Restate each entry word for word. Keep every detail intact.
━━━ Extracted material
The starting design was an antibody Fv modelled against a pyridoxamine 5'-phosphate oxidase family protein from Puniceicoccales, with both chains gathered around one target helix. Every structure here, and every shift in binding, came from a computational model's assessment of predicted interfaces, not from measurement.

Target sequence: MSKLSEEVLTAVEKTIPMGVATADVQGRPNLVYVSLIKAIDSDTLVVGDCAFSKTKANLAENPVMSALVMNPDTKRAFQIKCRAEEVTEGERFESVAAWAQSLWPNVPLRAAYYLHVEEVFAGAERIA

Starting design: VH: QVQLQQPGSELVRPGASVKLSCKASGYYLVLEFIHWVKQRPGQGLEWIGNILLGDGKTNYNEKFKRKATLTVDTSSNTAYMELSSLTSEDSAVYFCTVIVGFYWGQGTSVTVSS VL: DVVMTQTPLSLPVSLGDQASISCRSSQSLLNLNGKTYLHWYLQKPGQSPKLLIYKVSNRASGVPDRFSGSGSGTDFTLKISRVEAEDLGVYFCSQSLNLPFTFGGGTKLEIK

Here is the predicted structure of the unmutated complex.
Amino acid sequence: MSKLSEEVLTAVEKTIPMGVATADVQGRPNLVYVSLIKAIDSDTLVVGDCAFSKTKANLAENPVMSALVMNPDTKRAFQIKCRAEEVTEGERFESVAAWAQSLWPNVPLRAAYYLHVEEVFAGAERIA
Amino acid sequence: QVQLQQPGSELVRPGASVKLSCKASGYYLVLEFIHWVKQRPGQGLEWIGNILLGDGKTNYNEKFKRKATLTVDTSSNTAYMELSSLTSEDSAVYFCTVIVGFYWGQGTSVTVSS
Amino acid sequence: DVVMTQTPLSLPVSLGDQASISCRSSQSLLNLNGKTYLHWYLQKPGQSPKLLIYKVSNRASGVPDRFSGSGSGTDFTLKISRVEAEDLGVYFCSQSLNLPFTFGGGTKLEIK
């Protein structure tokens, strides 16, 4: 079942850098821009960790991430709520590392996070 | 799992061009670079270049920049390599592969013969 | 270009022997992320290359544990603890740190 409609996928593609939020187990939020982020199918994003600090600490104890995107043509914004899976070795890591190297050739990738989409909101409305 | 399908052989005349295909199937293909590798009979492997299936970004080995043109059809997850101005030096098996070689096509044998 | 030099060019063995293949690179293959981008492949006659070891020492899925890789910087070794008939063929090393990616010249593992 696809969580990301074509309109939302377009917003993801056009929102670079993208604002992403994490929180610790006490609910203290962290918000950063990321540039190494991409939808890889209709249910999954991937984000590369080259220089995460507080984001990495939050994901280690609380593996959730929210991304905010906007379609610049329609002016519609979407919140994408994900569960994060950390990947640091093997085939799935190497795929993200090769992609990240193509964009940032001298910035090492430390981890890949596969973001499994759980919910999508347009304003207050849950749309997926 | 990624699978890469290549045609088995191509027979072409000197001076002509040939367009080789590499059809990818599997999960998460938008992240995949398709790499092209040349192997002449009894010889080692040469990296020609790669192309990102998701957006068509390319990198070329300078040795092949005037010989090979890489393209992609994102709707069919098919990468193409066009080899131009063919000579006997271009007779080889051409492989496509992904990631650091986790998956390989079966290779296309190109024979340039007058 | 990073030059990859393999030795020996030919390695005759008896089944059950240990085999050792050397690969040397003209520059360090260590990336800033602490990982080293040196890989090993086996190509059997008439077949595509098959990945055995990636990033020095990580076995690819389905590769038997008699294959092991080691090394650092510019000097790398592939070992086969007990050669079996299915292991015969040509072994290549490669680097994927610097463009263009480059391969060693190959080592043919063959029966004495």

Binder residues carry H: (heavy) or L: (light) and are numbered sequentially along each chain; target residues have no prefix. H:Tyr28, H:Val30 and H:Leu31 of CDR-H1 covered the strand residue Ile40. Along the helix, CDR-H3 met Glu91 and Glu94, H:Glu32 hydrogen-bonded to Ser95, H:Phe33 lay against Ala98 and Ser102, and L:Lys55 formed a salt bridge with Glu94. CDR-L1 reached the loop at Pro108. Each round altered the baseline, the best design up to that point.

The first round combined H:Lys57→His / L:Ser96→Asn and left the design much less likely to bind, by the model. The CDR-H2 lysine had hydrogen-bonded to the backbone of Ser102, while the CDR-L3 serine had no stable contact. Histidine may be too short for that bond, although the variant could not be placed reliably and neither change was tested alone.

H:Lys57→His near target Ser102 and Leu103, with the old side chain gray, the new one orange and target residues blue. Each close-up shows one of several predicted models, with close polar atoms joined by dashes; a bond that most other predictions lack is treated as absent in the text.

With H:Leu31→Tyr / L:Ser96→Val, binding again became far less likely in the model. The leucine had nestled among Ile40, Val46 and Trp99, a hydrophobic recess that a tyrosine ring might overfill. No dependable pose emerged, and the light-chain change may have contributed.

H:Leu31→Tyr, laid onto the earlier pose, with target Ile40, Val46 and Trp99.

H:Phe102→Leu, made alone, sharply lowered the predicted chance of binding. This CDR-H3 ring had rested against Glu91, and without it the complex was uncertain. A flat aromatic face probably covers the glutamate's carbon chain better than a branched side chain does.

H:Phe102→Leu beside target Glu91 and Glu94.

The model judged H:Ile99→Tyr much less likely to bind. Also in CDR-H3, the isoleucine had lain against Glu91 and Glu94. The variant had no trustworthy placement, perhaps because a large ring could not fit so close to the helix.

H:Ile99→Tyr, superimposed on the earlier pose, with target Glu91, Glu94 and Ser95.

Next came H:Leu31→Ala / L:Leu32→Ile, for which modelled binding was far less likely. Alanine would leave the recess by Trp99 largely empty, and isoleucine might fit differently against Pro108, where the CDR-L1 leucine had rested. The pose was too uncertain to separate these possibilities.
━━━━━━
● Result
The starting design was an antibody Fv modelled against a pyridoxamine 5'-phosphate oxidase family protein from Puniceicoccales, with both chains gathered around one target helix. Every structure here, and every shift in binding, came from a computational model's assessment of predicted interfaces, not from measurement.

Target sequence: MSKLSEEVLTAVEKTIPMGVATADVQGRPNLVYVSLIKAIDSDTLVVGDCAFSKTKANLAENPVMSALVMNPDTKRAFQIKCRAEEVTEGERFESVAAWAQSLWPNVPLRAAYYLHVEEVFAGAERIA

Starting design: VH: QVQLQQPGSELVRPGASVKLSCKASGYYLVLEFIHWVKQRPGQGLEWIGNILLGDGKTNYNEKFKRKATLTVDTSSNTAYMELSSLTSEDSAVYFCTVIVGFYWGQGTSVTVSS VL: DVVMTQTPLSLPVSLGDQASISCRSSQSLLNLNGKTYLHWYLQKPGQSPKLLIYKVSNRASGVPDRFSGSGSGTDFTLKISRVEAEDLGVYFCSQSLNLPFTFGGGTKLEIK

Here is the predicted structure of the unmutated complex.
Amino acid sequence: MSKLSEEVLTAVEKTIPMGVATADVQGRPNLVYVSLIKAIDSDTLVVGDCAFSKTKANLAENPVMSALVMNPDTKRAFQIKCRAEEVTEGERFESVAAWAQSLWPNVPLRAAYYLHVEEVFAGAERIA
Amino acid sequence: QVQLQQPGSELVRPGASVKLSCKASGYYLVLEFIHWVKQRPGQGLEWIGNILLGDGKTNYNEKFKRKATLTVDTSSNTAYMELSSLTSEDSAVYFCTVIVGFYWGQGTSVTVSS
Amino acid sequence: DVVMTQTPLSLPVSLGDQASISCRSSQSLLNLNGKTYLHWYLQKPGQSPKLLIYKVSNRASGVPDRFSGSGSGTDFTLKISRVEAEDLGVYFCSQSLNLPFTFGGGTKLEIK
């Protein structure tokens, strides 16, 4: 079942850098821009960790991430709520590392996070 | 799992061009670079270049920049390599592969013969 | 270009022997992320290359544990603890740190 409609996928593609939020187990939020982020199918994003600090600490104890995107043509914004899976070795890591190297050739990738989409909101409305 | 399908052989005349295909199937293909590798009979492997299936970004080995043109059809997850101005030096098996070689096509044998 | 030099060019063995293949690179293959981008492949006659070891020492899925890789910087070794008939063929090393990616010249593992 696809969580990301074509309109939302377009917003993801056009929102670079993208604002992403994490929180610790006490609910203290962290918000950063990321540039190494991409939808890889209709249910999954991937984000590369080259220089995460507080984001990495939050994901280690609380593996959730929210991304905010906007379609610049329609002016519609979407919140994408994900569960994060950390990947640091093997085939799935190497795929993200090769992609990240193509964009940032001298910035090492430390981890890949596969973001499994759980919910999508347009304003207050849950749309997926 | 990624699978890469290549045609088995191509027979072409000197001076002509040939367009080789590499059809990818599997999960998460938008992240995949398709790499092209040349192997002449009894010889080692040469990296020609790669192309990102998701957006068509390319990198070329300078040795092949005037010989090979890489393209992609994102709707069919098919990468193409066009080899131009063919000579006997271009007779080889051409492989496509992904990631650091986790998956390989079966290779296309190109024979340039007058 | 990073030059990859393999030795020996030919390695005759008896089944059950240990085999050792050397690969040397003209520059360090260590990336800033602490990982080293040196890989090993086996190509059997008439077949595509098959990945055995990636990033020095990580076995690819389905590769038997008699294959092991080691090394650092510019000097790398592939070992086969007990050669079996299915292991015969040509072994290549490669680097994927610097463009263009480059391969060693190959080592043919063959029966004495």

Binder residues carry H: (heavy) or L: (light) and are numbered sequentially along each chain; target residues have no prefix. H:Tyr28, H:Val30 and H:Leu31 of CDR-H1 covered the strand residue Ile40. Along the helix, CDR-H3 met Glu91 and Glu94, H:Glu32 hydrogen-bonded to Ser95, H:Phe33 lay against Ala98 and Ser102, and L:Lys55 formed a salt bridge with Glu94. CDR-L1 reached the loop at Pro108. Each round altered the baseline, the best design up to that point.

The first round combined H:Lys57→His / L:Ser96→Asn and left the design much less likely to bind, by the model. The CDR-H2 lysine had hydrogen-bonded to the backbone of Ser102, while the CDR-L3 serine had no stable contact. Histidine may be too short for that bond, although the variant could not be placed reliably and neither change was tested alone.

H:Lys57→His near target Ser102 and Leu103, with the old side chain gray, the new one orange and target residues blue. Each close-up shows one of several predicted models, with close polar atoms joined by dashes; a bond that most other predictions lack is treated as absent in the text.

With H:Leu31→Tyr / L:Ser96→Val, binding again became far less likely in the model. The leucine had nestled among Ile40, Val46 and Trp99, a hydrophobic recess that a tyrosine ring might overfill. No dependable pose emerged, and the light-chain change may have contributed.

H:Leu31→Tyr, laid onto the earlier pose, with target Ile40, Val46 and Trp99.

H:Phe102→Leu, made alone, sharply lowered the predicted chance of binding. This CDR-H3 ring had rested against Glu91, and without it the complex was uncertain. A flat aromatic face probably covers the glutamate's carbon chain better than a branched side chain does.

H:Phe102→Leu beside target Glu91 and Glu94.

The model judged H:Ile99→Tyr much less likely to bind. Also in CDR-H3, the isoleucine had lain against Glu91 and Glu94. The variant had no trustworthy placement, perhaps because a large ring could not fit so close to the helix.

H:Ile99→Tyr, superimposed on the earlier pose, with target Glu91, Glu94 and Ser95.

Next came H:Leu31→Ala / L:Leu32→Ile, for which modelled binding was far less likely. Alanine would leave the recess by Trp99 largely empty, and isoleucine might fit differently against Pro108, where the CDR-L1 leucine had rested. The pose was too uncertain to separate these possibilities.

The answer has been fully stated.